Without the NeSI resources, Masters says her group would have struggled to complete the development of UCONGA in a timely manner. This was especially important for Gunby, who was on a deadline to complete his thesis. Using NeSI, they were able to optimise their code by identifying and fixing bugs significantly more efficiently than if they were using in-house resources. Part of the development process required benchmarking and testing of some large molecules using ab initio methods to get reference data. This took a reasonable amount of time, even using the NeSI resources. 

“Whilst UCONGA itself, now developed, works reasonably quickly, each testing phase took a lot of time as the package was refined. NeSI was relatively easy to access and use, and the support team would quickly help if any roadblocks were met,” says Masters. “Without a doubt, we would not have been able to undertake the development work for this project as quickly or efficiently without the support from NeSI.”

UCONGA is already being put to use within the Masters research group.

One of their current projects is modelling the chemistry of precursors used in the Pulsed-Pressure Metalorganic Chemical Vapor Deposition (PP-MOCVD), a process used for applying a ceramic coating to surfaces. Several aluminium and oxygen rich precursors are being investigated, including aluminium isopropoxide and aluminium sec-butoxide. These can potentially exist as monomers, dimers, trimers and even tetramers, all with multiple conformers.
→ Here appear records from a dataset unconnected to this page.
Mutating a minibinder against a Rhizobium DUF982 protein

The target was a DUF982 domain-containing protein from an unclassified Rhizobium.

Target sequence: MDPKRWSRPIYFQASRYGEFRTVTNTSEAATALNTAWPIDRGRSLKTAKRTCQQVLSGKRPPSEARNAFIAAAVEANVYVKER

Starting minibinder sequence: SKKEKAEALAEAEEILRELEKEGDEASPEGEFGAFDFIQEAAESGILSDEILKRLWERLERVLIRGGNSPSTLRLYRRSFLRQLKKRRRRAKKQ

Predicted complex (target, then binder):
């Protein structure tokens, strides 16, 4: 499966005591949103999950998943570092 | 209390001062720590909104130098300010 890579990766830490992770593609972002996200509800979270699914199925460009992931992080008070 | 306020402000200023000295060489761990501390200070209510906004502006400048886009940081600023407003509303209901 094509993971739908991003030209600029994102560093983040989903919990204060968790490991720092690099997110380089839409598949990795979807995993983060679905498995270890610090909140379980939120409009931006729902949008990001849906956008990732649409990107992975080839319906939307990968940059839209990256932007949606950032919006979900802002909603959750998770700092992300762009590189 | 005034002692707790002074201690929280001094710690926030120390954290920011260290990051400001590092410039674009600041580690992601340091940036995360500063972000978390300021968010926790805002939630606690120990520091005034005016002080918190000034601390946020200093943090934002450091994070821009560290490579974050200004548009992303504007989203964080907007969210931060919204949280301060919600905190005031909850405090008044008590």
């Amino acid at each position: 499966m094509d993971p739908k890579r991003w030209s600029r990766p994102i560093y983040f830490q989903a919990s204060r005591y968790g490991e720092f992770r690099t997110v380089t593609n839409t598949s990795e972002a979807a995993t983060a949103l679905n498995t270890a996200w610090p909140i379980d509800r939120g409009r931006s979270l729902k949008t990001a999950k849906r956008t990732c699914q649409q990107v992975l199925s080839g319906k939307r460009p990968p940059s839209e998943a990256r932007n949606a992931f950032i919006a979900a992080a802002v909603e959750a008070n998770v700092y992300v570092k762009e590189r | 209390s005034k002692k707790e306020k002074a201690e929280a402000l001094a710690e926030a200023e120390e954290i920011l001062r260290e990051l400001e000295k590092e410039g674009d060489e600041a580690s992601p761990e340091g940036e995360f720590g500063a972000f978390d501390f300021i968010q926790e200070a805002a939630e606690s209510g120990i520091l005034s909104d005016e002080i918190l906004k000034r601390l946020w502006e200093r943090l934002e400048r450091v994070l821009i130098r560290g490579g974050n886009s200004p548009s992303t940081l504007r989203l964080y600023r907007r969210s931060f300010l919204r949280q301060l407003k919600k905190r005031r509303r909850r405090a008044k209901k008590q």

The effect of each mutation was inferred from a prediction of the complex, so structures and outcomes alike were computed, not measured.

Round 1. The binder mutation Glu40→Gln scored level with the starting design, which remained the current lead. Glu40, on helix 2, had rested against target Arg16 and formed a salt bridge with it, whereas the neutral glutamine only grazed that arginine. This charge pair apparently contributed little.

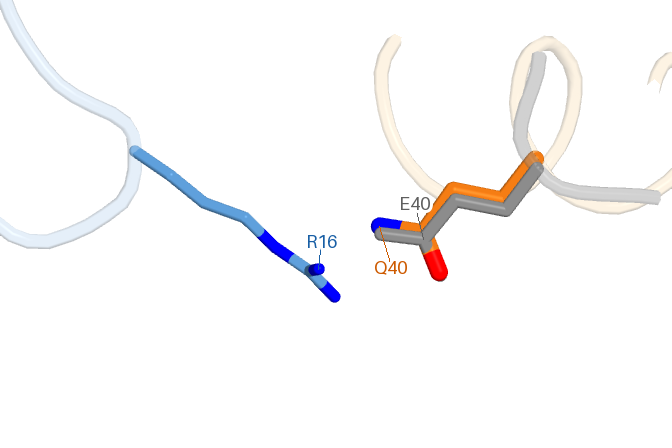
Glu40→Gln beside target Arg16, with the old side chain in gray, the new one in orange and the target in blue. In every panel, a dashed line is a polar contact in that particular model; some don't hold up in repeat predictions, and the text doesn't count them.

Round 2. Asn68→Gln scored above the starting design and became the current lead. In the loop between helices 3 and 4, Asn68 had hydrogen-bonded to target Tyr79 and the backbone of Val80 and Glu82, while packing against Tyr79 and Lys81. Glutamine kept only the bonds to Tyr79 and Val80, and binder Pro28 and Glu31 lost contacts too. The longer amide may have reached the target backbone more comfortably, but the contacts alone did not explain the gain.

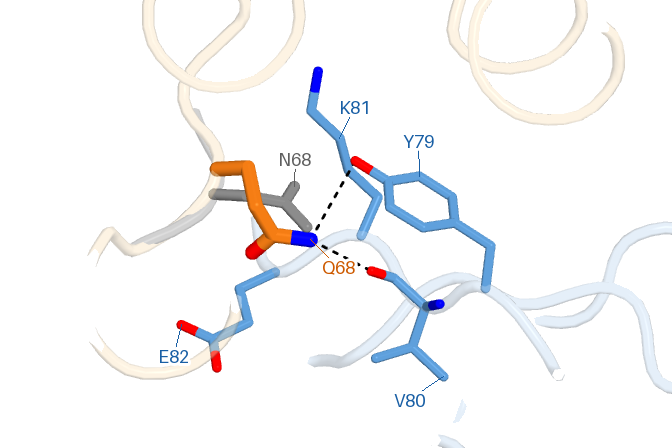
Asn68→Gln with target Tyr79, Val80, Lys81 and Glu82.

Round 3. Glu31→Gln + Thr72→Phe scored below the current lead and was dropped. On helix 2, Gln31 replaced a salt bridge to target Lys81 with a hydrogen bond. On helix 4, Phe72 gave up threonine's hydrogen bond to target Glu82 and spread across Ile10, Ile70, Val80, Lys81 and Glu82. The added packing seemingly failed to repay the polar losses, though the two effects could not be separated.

As they look for ways to optimise the coating process, UCONGA will be one of the tools her group uses to support their research. Industry will be watching, as PP-MOCVD is often used for coating machine parts subject to extreme wear and tear.

Attribution: 

Structures of the conformers closest to the centres of the clusters of conformers generated for aluminium isopropoxide using UCONGA. Aluminium isopropoxide was our initial test case as there is such conformational flexibility around the Al-O & C-O bonds.